The Hamiltonian being used to evolve.

Type:

LocalHam2D

energy

The current of the current state, this will trigger a computation if the energy at this iteration hasn’t been computed yet.

Type:

float

energies

The energies that have been computed, if any.

Type:

list[float]

its

The corresponding sequence of iteration numbers that energies have been computed at.

Type:

list[int]

taus

The corresponding sequence of time steps that energies have been computed at.

Type:

list[float]

best

If keep_best was set then the best recorded energy and the corresponding state that was computed - keys 'energy' and 'state' respectively.

Type:

dict

fit_opts

Detailed options for fitting the applied gate.

Type:

dict

property fit_strategy
fit_opts
pre_normalize = True
contract_optimize = ''
condition_tensors = True
condition_balance_bonds = True
property compute_envs_every
set_state(psi)[source]

The default method for setting the current state - simply a copy. Subclasses can override this to perform additional transformations.

_maybe_compute_plaquette_envs(force=False)[source]
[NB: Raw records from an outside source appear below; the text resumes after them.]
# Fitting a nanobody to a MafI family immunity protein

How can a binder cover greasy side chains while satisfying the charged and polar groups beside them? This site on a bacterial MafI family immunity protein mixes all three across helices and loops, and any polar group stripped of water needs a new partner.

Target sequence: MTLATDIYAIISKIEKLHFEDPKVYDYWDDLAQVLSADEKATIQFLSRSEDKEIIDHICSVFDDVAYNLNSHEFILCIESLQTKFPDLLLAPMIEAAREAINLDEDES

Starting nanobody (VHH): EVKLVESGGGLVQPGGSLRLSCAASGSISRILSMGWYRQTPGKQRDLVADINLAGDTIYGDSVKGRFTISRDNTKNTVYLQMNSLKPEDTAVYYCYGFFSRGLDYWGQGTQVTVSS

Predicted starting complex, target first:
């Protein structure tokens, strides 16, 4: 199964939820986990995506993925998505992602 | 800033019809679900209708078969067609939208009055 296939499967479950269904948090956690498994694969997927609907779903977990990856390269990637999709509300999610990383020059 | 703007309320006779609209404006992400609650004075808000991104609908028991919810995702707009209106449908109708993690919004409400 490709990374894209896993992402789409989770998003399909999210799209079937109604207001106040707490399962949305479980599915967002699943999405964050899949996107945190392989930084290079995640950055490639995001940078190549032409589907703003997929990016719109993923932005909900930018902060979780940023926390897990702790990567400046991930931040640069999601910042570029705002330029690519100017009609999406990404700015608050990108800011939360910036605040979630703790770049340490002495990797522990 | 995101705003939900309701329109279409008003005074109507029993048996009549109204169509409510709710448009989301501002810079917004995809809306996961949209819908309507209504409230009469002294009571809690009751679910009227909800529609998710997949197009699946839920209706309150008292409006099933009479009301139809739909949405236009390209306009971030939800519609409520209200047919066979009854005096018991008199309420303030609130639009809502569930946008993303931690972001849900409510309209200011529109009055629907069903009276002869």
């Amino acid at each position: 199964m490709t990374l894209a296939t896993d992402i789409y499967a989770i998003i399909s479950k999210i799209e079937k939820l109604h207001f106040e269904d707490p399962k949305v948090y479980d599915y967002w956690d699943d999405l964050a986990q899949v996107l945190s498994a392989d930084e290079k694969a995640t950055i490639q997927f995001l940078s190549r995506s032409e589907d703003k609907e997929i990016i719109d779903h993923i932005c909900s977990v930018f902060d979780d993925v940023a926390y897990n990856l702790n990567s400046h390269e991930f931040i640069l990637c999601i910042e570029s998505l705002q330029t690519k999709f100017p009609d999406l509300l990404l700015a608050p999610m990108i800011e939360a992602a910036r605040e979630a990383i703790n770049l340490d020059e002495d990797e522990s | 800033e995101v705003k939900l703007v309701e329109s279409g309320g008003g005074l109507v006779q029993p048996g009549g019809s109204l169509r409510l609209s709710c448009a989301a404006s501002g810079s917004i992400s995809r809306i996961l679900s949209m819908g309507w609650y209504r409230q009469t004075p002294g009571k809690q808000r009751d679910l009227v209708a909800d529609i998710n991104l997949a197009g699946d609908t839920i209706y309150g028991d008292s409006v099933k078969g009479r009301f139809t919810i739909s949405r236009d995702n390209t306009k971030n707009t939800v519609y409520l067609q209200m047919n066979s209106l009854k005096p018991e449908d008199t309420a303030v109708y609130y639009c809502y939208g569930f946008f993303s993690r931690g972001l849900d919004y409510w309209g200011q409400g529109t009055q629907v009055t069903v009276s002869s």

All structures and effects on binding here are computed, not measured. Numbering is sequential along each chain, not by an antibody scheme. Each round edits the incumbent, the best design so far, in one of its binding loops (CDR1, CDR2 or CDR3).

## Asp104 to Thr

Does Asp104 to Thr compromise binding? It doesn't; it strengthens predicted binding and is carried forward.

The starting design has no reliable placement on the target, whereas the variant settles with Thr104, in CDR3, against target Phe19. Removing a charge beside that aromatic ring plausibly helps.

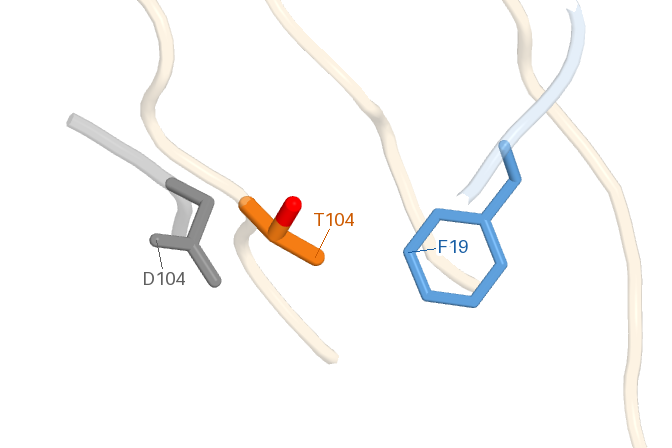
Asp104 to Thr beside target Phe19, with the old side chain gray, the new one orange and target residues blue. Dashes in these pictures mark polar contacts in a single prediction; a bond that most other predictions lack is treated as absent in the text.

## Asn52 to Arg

Compute and store the plaquette environments for all local terms.

presweep(i)[source]

Full update presweep - compute envs and inject gate options.

compute_energy()[source]

Full update compute energy - use the (likely) already calculated plaquette environments.

gate(G, where)[source]

Apply the gate G at sites where, using a fitting method that takes into account the current environment.